▶ DATA EXTRACTS:
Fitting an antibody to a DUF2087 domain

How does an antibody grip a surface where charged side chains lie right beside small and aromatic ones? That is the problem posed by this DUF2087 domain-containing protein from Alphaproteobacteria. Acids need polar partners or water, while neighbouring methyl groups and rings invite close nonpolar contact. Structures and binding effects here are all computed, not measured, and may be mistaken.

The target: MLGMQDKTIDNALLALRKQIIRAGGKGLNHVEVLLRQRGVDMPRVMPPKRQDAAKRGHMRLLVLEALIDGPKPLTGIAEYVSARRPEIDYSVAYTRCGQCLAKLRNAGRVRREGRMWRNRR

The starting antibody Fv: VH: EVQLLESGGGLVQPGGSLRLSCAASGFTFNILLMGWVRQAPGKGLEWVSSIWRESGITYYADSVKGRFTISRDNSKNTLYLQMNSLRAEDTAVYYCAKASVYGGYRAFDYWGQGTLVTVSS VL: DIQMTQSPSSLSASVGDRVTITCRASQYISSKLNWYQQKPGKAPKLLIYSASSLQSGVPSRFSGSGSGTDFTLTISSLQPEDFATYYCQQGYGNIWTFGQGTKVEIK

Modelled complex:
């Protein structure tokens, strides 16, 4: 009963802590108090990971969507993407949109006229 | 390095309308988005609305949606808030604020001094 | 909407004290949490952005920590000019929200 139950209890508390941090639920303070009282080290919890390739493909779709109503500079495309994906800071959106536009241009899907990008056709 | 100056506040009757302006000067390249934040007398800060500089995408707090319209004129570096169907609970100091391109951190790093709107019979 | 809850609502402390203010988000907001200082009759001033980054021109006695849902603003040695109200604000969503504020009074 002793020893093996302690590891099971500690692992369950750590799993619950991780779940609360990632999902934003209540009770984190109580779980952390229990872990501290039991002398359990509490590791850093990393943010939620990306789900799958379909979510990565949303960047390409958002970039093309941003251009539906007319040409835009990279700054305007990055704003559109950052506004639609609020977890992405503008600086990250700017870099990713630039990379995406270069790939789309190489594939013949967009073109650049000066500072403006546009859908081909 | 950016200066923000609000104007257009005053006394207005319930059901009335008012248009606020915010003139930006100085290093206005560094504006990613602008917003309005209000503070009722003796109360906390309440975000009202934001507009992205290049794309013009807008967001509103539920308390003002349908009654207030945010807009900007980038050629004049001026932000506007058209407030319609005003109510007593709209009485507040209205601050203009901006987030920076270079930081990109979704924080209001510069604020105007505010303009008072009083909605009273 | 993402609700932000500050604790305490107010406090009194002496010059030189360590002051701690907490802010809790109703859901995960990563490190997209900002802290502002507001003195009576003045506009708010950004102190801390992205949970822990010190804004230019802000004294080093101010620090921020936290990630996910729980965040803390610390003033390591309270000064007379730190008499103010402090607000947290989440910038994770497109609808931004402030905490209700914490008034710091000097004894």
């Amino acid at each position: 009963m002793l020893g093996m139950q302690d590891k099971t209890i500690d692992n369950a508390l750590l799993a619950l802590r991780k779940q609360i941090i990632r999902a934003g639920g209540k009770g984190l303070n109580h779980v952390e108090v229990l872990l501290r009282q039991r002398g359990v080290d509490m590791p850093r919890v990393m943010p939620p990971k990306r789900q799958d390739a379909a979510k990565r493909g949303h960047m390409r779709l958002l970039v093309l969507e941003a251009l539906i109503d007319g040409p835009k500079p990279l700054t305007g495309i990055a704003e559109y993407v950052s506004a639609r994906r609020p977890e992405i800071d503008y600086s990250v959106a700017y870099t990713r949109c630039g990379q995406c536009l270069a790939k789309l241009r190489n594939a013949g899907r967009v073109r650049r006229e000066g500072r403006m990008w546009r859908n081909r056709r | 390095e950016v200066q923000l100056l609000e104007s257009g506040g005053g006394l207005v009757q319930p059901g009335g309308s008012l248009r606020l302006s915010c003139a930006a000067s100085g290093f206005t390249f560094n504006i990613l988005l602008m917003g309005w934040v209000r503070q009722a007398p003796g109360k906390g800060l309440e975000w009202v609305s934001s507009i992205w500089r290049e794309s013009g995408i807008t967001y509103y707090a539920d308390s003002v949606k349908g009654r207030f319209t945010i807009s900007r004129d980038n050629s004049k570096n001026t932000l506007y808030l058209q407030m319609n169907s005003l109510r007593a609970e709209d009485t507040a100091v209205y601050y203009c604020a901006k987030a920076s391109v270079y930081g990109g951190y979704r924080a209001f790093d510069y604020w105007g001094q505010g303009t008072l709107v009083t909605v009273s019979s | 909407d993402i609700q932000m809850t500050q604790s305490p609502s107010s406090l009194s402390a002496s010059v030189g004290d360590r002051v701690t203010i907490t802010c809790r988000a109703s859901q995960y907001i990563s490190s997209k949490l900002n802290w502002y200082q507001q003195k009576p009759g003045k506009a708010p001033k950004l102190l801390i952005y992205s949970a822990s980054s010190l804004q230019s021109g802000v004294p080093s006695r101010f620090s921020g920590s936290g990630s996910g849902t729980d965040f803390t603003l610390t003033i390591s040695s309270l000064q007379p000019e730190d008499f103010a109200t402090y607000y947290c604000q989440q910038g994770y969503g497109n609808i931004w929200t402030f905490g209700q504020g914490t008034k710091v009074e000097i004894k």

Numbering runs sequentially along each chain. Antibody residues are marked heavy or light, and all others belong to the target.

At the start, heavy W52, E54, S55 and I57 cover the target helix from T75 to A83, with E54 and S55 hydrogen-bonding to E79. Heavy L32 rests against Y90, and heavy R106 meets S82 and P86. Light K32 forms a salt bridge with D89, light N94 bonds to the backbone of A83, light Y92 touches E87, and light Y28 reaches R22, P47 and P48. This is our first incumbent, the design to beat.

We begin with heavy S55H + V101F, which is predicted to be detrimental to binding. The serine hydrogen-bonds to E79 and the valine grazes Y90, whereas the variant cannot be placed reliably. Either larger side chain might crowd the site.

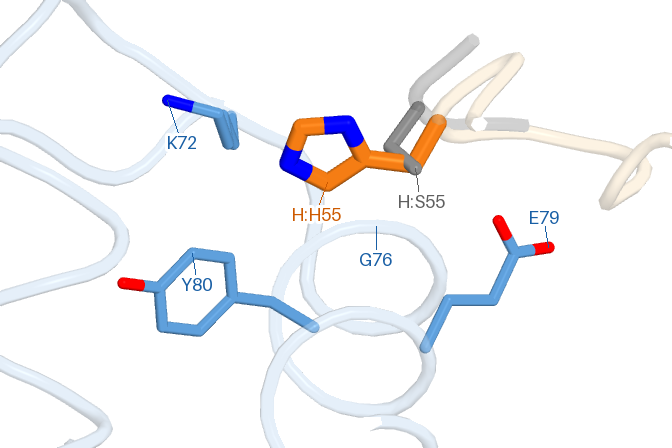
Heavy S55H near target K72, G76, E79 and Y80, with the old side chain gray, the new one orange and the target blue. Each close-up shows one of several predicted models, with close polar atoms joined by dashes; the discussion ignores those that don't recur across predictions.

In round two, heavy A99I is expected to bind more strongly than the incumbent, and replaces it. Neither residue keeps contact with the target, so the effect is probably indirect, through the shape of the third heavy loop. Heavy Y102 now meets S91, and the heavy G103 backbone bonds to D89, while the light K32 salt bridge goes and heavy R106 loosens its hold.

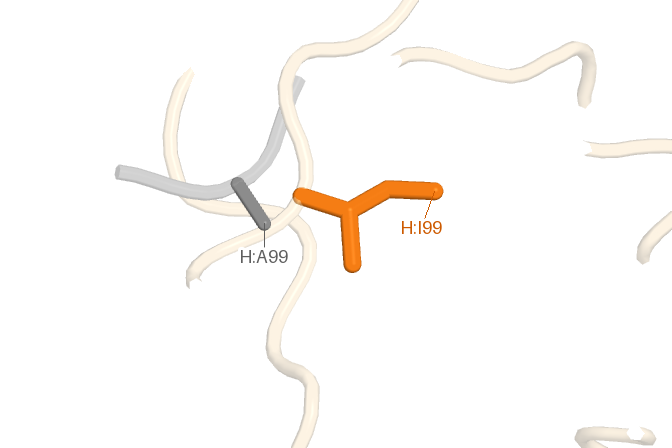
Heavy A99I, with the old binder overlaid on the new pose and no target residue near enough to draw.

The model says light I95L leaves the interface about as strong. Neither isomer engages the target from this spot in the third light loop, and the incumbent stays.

▶ PROBLEM DESCRIPTION:
Exactly and in full, write out the lines from the one containing "Heavy A99I, with" through the end of the listing.

▶ PROBLEM SOLUTION:
Heavy A99I, with the old binder overlaid on the new pose and no target residue near enough to draw.

The model says light I95L leaves the interface about as strong. Neither isomer engages the target from this spot in the third light loop, and the incumbent stays.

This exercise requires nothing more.